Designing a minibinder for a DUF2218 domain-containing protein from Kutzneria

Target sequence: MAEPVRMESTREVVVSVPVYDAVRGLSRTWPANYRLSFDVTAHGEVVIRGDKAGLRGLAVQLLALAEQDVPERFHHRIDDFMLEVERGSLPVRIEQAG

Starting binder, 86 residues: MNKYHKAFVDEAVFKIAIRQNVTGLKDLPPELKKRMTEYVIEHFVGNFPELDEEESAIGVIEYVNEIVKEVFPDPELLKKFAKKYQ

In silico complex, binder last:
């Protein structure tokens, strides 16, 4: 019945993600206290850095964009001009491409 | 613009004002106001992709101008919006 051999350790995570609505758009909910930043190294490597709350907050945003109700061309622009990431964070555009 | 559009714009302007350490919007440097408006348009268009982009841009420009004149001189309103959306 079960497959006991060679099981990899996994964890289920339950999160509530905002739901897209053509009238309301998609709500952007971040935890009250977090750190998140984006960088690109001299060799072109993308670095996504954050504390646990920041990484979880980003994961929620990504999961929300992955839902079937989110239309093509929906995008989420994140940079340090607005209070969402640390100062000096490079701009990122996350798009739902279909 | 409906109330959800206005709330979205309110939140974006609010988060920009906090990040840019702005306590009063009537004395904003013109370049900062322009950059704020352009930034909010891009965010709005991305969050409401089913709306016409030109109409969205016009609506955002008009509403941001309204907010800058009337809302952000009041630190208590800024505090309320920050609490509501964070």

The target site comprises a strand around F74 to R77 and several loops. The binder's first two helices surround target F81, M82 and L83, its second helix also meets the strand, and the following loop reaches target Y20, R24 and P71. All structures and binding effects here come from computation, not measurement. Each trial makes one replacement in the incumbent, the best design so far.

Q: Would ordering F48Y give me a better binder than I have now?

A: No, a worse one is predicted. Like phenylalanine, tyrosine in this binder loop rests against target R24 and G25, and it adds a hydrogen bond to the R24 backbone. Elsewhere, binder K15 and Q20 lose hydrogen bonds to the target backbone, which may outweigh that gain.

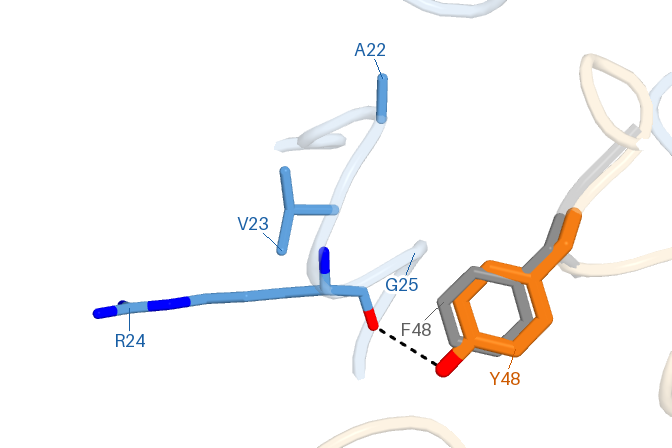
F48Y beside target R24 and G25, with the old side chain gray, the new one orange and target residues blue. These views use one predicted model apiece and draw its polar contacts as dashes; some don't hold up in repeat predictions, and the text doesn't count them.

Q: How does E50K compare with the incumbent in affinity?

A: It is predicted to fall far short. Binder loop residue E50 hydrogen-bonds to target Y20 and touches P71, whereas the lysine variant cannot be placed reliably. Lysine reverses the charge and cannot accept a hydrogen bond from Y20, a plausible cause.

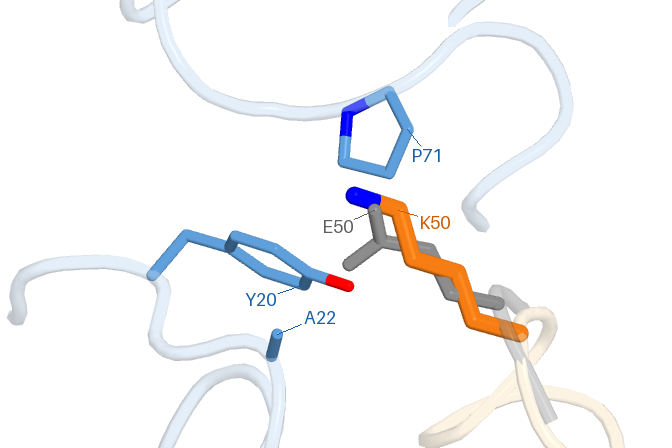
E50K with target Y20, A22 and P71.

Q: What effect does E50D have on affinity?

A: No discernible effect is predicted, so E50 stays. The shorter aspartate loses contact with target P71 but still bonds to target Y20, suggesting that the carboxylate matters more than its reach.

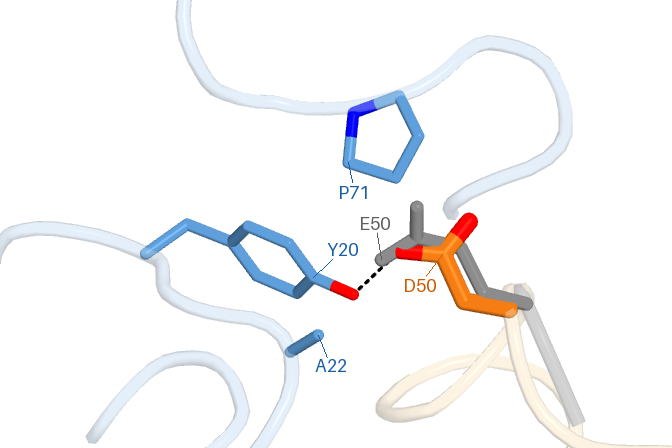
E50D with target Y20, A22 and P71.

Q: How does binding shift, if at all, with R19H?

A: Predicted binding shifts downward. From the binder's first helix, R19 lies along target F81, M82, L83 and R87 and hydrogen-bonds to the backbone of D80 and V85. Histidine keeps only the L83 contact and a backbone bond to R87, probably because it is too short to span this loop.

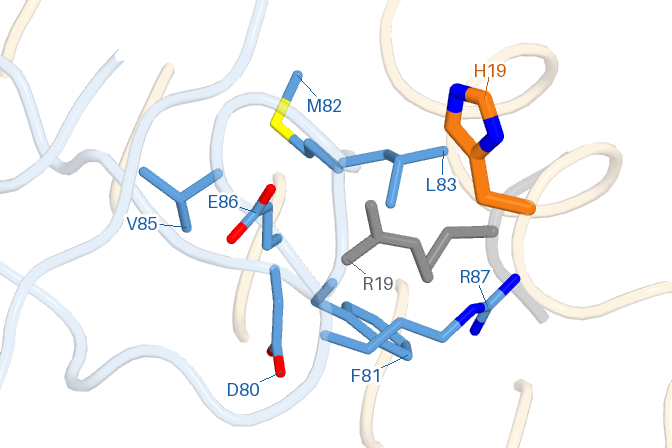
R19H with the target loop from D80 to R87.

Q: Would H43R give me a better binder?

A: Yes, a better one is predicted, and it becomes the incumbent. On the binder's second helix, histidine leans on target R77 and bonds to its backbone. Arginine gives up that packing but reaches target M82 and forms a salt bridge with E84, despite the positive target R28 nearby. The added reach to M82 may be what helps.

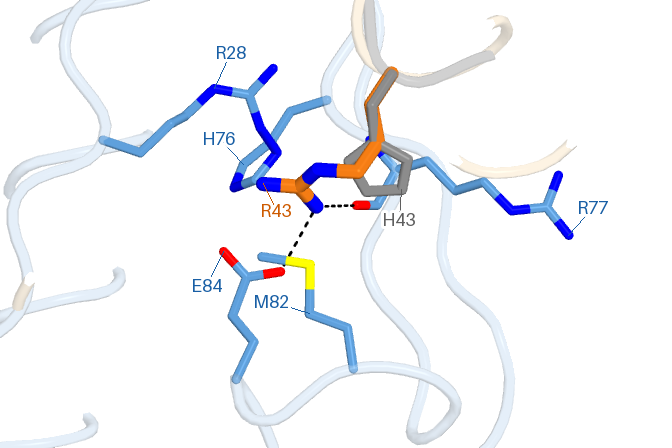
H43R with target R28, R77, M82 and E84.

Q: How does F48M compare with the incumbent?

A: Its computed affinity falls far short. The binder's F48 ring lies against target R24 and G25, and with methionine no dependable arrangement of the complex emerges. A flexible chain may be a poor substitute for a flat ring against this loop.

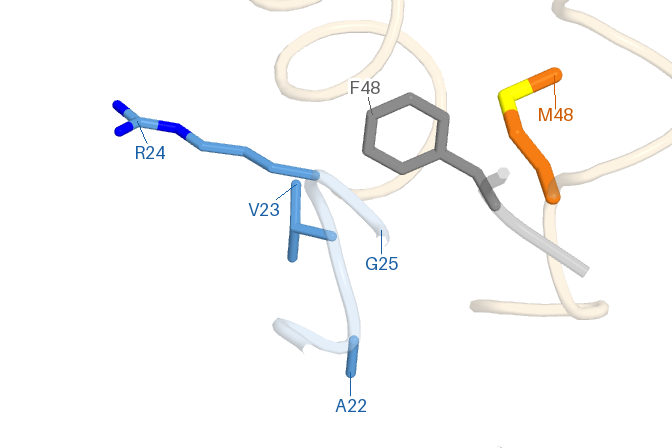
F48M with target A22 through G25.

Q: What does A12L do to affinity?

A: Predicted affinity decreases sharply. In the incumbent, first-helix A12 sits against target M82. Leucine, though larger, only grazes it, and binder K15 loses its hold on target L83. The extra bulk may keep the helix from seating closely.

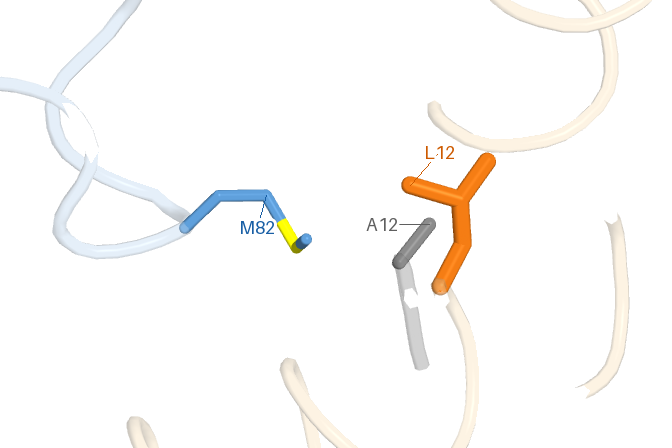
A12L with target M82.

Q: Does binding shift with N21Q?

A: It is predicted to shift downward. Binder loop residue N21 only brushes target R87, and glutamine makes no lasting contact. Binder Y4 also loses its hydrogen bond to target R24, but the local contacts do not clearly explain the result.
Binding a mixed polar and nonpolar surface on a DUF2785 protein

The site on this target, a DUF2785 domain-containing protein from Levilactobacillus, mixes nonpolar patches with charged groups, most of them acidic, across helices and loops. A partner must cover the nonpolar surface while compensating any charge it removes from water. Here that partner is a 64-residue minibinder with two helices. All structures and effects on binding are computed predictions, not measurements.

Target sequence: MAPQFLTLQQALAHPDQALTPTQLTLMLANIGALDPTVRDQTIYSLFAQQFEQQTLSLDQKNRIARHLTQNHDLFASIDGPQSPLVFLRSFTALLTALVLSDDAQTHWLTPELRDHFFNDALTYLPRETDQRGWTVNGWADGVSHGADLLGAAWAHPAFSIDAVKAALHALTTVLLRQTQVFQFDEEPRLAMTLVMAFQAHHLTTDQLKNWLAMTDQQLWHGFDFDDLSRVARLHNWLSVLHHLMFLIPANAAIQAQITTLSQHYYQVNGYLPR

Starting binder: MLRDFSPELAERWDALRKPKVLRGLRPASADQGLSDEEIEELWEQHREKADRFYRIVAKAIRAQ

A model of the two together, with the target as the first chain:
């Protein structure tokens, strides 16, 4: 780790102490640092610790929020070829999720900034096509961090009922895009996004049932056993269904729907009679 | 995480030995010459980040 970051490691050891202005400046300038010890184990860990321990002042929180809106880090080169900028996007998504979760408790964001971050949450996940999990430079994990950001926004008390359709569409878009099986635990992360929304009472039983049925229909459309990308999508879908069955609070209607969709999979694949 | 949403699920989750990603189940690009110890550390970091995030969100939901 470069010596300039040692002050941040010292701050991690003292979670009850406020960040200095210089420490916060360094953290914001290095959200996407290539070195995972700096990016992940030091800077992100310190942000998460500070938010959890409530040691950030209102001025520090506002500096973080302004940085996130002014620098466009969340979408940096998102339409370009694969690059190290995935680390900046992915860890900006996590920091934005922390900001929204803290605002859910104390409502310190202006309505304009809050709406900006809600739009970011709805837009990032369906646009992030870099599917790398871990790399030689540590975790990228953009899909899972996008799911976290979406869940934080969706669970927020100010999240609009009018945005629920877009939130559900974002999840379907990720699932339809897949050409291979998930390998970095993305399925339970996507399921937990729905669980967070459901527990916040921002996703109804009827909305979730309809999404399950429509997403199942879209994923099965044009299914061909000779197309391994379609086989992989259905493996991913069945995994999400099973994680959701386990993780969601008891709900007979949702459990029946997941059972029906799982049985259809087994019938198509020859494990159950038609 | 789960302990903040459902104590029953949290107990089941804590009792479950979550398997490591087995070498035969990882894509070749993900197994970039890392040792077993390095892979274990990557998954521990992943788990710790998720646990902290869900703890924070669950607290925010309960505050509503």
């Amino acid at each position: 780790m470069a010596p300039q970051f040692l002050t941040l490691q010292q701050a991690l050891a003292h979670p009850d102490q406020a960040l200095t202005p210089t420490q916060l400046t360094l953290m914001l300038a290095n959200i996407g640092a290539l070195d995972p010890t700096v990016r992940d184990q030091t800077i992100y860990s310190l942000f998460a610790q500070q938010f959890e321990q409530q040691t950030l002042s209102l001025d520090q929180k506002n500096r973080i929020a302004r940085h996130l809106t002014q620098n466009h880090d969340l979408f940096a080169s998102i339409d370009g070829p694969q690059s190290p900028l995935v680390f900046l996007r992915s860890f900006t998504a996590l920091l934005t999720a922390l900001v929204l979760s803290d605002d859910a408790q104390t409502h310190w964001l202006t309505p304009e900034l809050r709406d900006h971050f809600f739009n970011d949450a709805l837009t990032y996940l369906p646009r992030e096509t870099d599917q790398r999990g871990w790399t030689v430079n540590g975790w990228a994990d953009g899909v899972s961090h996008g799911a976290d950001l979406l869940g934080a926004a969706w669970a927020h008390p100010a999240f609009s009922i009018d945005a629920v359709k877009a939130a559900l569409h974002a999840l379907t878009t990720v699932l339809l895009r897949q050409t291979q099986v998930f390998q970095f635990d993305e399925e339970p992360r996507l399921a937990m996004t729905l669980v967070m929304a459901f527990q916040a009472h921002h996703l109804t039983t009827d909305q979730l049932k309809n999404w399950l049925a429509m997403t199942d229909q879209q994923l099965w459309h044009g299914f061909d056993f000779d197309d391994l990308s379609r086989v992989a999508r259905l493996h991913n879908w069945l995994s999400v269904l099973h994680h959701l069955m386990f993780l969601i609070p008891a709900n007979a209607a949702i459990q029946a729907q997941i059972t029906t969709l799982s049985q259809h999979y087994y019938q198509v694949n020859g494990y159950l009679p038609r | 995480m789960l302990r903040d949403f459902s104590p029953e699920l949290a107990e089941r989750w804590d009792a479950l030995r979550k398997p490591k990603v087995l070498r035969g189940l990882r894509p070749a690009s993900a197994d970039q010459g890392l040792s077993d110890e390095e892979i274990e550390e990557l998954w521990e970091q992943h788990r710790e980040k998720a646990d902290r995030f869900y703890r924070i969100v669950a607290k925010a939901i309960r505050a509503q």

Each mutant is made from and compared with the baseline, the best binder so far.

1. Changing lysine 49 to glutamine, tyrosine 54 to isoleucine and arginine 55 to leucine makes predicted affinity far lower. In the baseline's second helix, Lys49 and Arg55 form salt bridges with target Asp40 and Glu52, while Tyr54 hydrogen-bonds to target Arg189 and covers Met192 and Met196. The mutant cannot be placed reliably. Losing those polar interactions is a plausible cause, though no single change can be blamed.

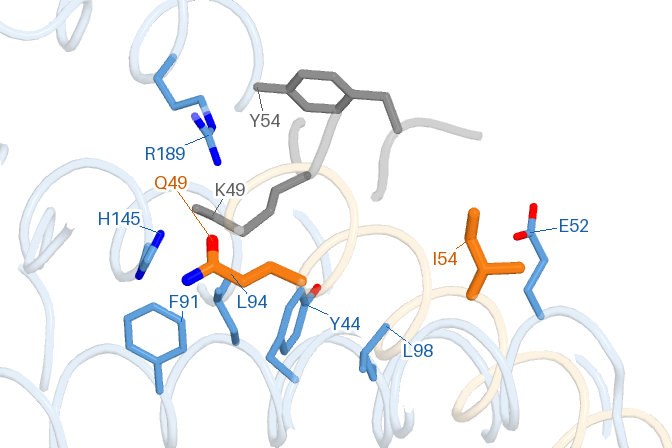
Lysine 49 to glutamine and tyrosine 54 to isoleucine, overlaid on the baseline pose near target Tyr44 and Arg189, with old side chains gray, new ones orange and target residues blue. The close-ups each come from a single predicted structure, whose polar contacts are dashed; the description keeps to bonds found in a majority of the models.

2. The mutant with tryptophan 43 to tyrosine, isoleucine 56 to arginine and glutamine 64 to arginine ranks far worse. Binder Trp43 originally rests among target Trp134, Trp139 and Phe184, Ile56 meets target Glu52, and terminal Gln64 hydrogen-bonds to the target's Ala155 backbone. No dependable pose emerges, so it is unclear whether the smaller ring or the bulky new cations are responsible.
┄┄┄┄┄┄
#### [TASK BRIEF]
From the records above, write out exactly the lines that begin at the line with "F48M with target A22 through G25." and end at the line with "Binding a mixed". Pictures must not appear in the output.

#### [OUTPUT FOR THIS TASK]
F48M with target A22 through G25.

Q: What does A12L do to affinity?

A: Predicted affinity decreases sharply. In the incumbent, first-helix A12 sits against target M82. Leucine, though larger, only grazes it, and binder K15 loses its hold on target L83. The extra bulk may keep the helix from seating closely.

A12L with target M82.

Q: Does binding shift with N21Q?

A: It is predicted to shift downward. Binder loop residue N21 only brushes target R87, and glutamine makes no lasting contact. Binder Y4 also loses its hydrogen bond to target R24, but the local contacts do not clearly explain the result.
Binding a mixed polar and nonpolar surface on a DUF2785 protein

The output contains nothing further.